CBT has been extensively investigated in rigorous clinical trials and has demonstrated effectiveness in treating anxiety in children and adults. Cognitive-behavioral therapy can be used alone or in conjunction with medication, depending on the severity and nature of each client’s problem.
Currently, the most effective psychotherapy for OCD is called Exposure and Ritual (or Response) Prevention. Exposure therapy involves systematic exercises, designed by the therapist and the patient, to help patients confront situations and objects that elicit the unwanted thoughts or ideas, worries and fears. Through the exposure exercises the patients learn that over time the fear and distress associated with thoughts decreases. Many children with OCD are afraid that something bad will happen as a result of confrontation with the situations or objects that elicit obsessional distress. Repeated exposures without rituals will teach the patients that their fears are exaggerated.

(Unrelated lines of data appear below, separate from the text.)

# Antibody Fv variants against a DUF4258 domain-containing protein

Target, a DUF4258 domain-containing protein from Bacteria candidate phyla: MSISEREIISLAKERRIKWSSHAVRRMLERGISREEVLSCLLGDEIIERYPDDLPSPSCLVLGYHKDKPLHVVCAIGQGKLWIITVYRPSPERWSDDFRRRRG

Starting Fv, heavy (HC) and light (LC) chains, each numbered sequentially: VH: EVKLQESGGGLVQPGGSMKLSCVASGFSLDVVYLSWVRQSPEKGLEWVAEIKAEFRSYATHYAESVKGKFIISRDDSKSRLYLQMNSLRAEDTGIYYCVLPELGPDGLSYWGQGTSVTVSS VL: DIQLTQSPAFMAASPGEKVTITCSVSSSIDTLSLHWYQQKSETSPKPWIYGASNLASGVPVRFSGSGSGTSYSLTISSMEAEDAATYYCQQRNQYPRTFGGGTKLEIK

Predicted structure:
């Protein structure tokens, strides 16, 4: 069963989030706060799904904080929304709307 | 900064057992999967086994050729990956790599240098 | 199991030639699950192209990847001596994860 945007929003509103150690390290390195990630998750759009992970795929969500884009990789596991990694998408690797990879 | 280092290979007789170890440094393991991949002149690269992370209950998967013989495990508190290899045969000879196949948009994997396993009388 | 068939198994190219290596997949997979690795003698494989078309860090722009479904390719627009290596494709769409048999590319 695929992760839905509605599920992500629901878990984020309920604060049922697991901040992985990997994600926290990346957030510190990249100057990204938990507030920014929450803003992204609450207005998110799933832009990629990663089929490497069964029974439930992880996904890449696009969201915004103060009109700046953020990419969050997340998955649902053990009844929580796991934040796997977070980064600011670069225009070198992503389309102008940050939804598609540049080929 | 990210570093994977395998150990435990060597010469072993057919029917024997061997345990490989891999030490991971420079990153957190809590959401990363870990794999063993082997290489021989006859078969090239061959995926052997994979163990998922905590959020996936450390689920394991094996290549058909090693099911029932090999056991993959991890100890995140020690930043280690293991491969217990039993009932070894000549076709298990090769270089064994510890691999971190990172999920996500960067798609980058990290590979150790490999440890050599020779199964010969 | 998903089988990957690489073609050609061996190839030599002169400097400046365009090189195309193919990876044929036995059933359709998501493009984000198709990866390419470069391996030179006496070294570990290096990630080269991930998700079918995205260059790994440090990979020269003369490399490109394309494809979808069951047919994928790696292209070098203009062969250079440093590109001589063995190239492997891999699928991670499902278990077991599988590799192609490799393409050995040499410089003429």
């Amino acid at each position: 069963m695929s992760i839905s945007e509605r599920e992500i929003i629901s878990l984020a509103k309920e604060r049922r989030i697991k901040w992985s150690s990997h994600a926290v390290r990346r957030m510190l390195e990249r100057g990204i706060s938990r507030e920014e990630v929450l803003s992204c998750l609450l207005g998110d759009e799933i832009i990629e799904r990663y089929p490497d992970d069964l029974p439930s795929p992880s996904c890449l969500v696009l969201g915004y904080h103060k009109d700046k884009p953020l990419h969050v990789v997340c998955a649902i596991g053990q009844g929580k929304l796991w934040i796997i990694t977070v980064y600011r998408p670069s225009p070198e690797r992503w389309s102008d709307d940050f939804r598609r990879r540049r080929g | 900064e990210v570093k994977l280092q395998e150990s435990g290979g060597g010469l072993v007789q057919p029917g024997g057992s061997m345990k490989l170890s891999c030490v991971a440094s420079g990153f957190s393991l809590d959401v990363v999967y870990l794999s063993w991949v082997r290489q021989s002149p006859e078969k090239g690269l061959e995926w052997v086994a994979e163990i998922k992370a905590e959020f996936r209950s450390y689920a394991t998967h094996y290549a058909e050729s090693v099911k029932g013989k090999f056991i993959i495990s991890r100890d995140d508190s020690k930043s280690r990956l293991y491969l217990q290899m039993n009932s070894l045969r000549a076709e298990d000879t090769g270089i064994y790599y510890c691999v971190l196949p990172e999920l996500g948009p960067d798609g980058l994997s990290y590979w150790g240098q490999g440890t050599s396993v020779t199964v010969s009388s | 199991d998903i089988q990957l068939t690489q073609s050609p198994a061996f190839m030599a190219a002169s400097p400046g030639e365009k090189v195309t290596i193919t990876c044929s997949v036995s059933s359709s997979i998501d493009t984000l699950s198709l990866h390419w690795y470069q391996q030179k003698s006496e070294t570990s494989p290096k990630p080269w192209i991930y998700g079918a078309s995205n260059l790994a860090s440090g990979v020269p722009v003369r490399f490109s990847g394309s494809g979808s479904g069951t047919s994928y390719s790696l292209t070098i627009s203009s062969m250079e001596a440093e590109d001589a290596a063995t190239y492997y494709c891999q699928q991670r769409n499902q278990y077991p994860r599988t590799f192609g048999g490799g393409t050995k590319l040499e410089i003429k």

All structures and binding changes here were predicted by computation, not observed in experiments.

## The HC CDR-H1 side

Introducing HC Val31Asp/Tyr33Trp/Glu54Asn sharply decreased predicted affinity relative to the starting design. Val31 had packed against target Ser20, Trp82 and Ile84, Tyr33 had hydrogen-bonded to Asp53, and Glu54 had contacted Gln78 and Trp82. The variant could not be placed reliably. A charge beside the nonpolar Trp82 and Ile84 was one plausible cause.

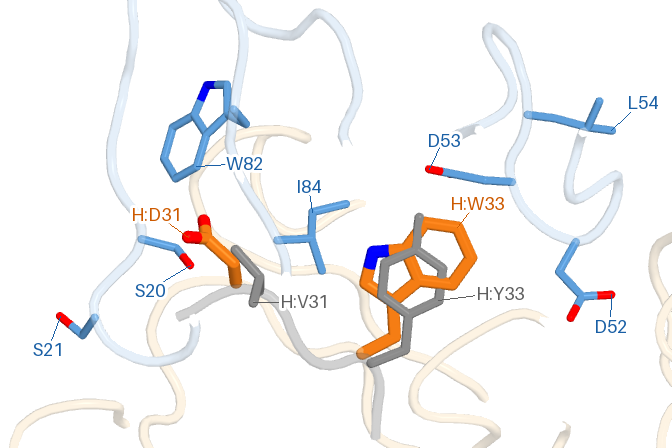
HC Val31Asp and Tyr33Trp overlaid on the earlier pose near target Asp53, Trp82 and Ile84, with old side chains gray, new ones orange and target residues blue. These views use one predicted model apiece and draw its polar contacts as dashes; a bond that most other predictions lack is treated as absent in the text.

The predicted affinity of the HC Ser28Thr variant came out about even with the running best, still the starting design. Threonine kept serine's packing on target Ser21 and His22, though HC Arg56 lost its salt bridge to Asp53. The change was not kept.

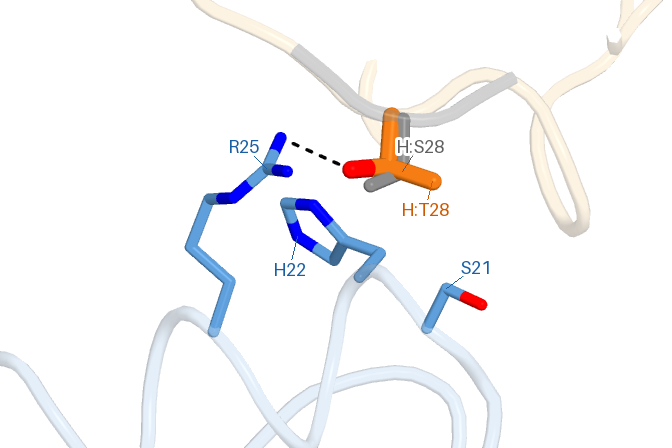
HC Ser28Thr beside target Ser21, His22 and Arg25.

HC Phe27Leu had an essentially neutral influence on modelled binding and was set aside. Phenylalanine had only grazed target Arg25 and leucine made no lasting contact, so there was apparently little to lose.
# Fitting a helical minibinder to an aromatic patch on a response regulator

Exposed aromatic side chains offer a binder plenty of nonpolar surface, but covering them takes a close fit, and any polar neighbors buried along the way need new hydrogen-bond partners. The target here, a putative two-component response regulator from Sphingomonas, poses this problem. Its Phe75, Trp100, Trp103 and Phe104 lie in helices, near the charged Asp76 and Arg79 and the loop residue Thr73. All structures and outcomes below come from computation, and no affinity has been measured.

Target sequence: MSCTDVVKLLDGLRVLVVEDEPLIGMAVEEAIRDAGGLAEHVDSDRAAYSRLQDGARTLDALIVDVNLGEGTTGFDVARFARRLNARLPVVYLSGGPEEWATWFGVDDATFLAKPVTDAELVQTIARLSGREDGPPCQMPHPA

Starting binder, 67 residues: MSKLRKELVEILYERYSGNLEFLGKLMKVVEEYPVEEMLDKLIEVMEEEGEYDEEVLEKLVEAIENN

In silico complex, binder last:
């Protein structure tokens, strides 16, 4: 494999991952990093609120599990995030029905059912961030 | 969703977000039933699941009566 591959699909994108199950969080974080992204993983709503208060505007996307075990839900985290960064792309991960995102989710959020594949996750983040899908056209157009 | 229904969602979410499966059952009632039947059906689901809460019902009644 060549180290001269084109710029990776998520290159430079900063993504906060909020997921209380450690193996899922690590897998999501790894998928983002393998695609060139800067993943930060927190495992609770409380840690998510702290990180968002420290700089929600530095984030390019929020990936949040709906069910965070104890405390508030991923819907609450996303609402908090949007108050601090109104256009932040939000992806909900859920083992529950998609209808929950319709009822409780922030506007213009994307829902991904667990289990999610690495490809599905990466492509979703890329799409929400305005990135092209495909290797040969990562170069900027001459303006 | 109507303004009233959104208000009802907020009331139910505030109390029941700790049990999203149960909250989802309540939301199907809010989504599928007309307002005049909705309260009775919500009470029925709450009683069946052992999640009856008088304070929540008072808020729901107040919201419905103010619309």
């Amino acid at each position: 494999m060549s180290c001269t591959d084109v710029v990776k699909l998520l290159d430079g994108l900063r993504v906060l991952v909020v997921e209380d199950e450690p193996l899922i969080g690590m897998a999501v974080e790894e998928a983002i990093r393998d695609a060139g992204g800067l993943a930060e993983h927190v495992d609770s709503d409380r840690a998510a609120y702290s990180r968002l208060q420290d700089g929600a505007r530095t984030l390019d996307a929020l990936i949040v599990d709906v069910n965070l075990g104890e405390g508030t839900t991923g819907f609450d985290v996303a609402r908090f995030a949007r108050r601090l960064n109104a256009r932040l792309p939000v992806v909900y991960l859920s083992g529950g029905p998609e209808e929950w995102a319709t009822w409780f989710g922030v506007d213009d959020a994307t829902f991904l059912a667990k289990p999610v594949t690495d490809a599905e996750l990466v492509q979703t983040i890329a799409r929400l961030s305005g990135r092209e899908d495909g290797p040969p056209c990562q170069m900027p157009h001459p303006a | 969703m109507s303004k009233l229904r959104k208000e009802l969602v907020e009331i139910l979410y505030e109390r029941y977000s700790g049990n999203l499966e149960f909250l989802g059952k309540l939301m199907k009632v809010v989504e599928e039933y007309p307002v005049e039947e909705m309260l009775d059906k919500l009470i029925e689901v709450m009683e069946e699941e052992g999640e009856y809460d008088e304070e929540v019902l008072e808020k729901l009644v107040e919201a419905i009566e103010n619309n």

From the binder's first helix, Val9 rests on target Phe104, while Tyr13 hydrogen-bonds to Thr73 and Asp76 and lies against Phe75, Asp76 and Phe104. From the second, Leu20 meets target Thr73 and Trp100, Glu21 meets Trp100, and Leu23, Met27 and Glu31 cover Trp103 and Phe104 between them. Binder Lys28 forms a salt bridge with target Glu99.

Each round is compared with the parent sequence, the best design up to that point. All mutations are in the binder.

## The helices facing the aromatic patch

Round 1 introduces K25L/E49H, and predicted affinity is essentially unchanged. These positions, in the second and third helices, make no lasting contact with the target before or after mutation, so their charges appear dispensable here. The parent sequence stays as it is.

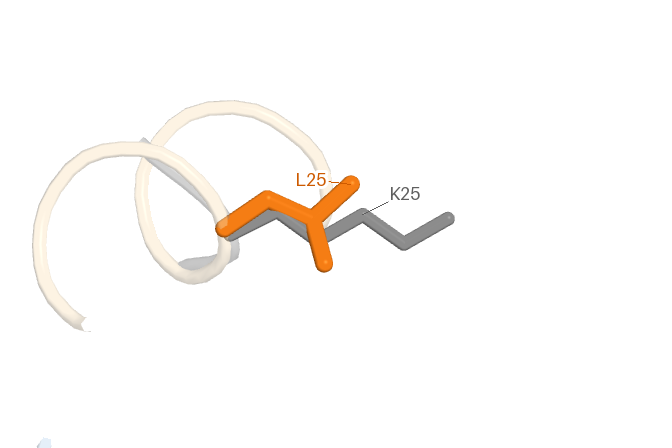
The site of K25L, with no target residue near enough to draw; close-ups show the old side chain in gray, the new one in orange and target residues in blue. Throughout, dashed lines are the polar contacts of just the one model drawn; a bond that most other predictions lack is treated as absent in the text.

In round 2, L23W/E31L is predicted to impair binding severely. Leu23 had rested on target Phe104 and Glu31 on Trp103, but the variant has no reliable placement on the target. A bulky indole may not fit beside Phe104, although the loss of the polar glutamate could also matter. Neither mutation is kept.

Individuals with OCD have developed strong habit of reducing their anxiety and distress by repeatedly using rituals. Common examples include washing, checking, ordering or mental rituals such as seeking reassurance from mom, thinking about certain numbers or words. Most times the rituals successfully reduce the distress temporarily. However this temporary reduction prevents the patients from learning that the distress would have decreased even without the rituals. As long as they perform their compulsive rituals, patients will continue to believe that the rituals protect them from bad things such as illness, death, or making serious mistakes. The best way for patients to learn that the rituals do not really protect them is to refrain from performing the rituals after they do their exposure exercises. Thus, ritual prevention is designed to help correct the patients' beliefs that rituals prevent disastrous consequences from occurring or that they can't handle the distress and anxiety if rituals are not acted upon. By purposely becoming anxious through the exposure exercises, but resisting the urges to perform compulsive rituals, patients learn that these urges to ritualize and the anxiety/discomfort will dissipate on their own.
Our Center utilizes a form of cognitive-behavioral therapy known as Habit Reversal Therapy (HRT) to treat Chronic Tic Disorders including Tourette's syndrome. The efficacy of this treatment has been illustrated in several adult and adolescent studies.
Treatment begins with awareness training. During this phase, the aim is to orient the patient toward detection of his or her tic beginning at its earliest expression. The patient is instructed to describe the tic in as much detail as possible to the therapist and may even be recorded making the tic or watch his/herself in a mirror. Secondly, the patient notes situational triggers that affect tic expression. Noting when, where and how one’s tic occurs facilitates awareness.
Next, relaxation techniques including deep breathing, muscular relaxation and visual imagery are taught. Such techniques help to ease the patient’s urge to tic. Lastly, together with the therapist, the patient develops a "competing response," an action that is incompatible with the expression of their tic but is less noticeable to others. For example, a competing response to a head jerk tic may be to tense one's neck, or a competing response to a nose-sniffing tic may be a breathing exercise. This response acts as a replacement strategy for the tics.
Family instruction is another important component of program. Family members and significant others are taught favorable ways to discuss the tics and the patient's improvement. Lastly, the patient is taught to practice these control techniques in different settings.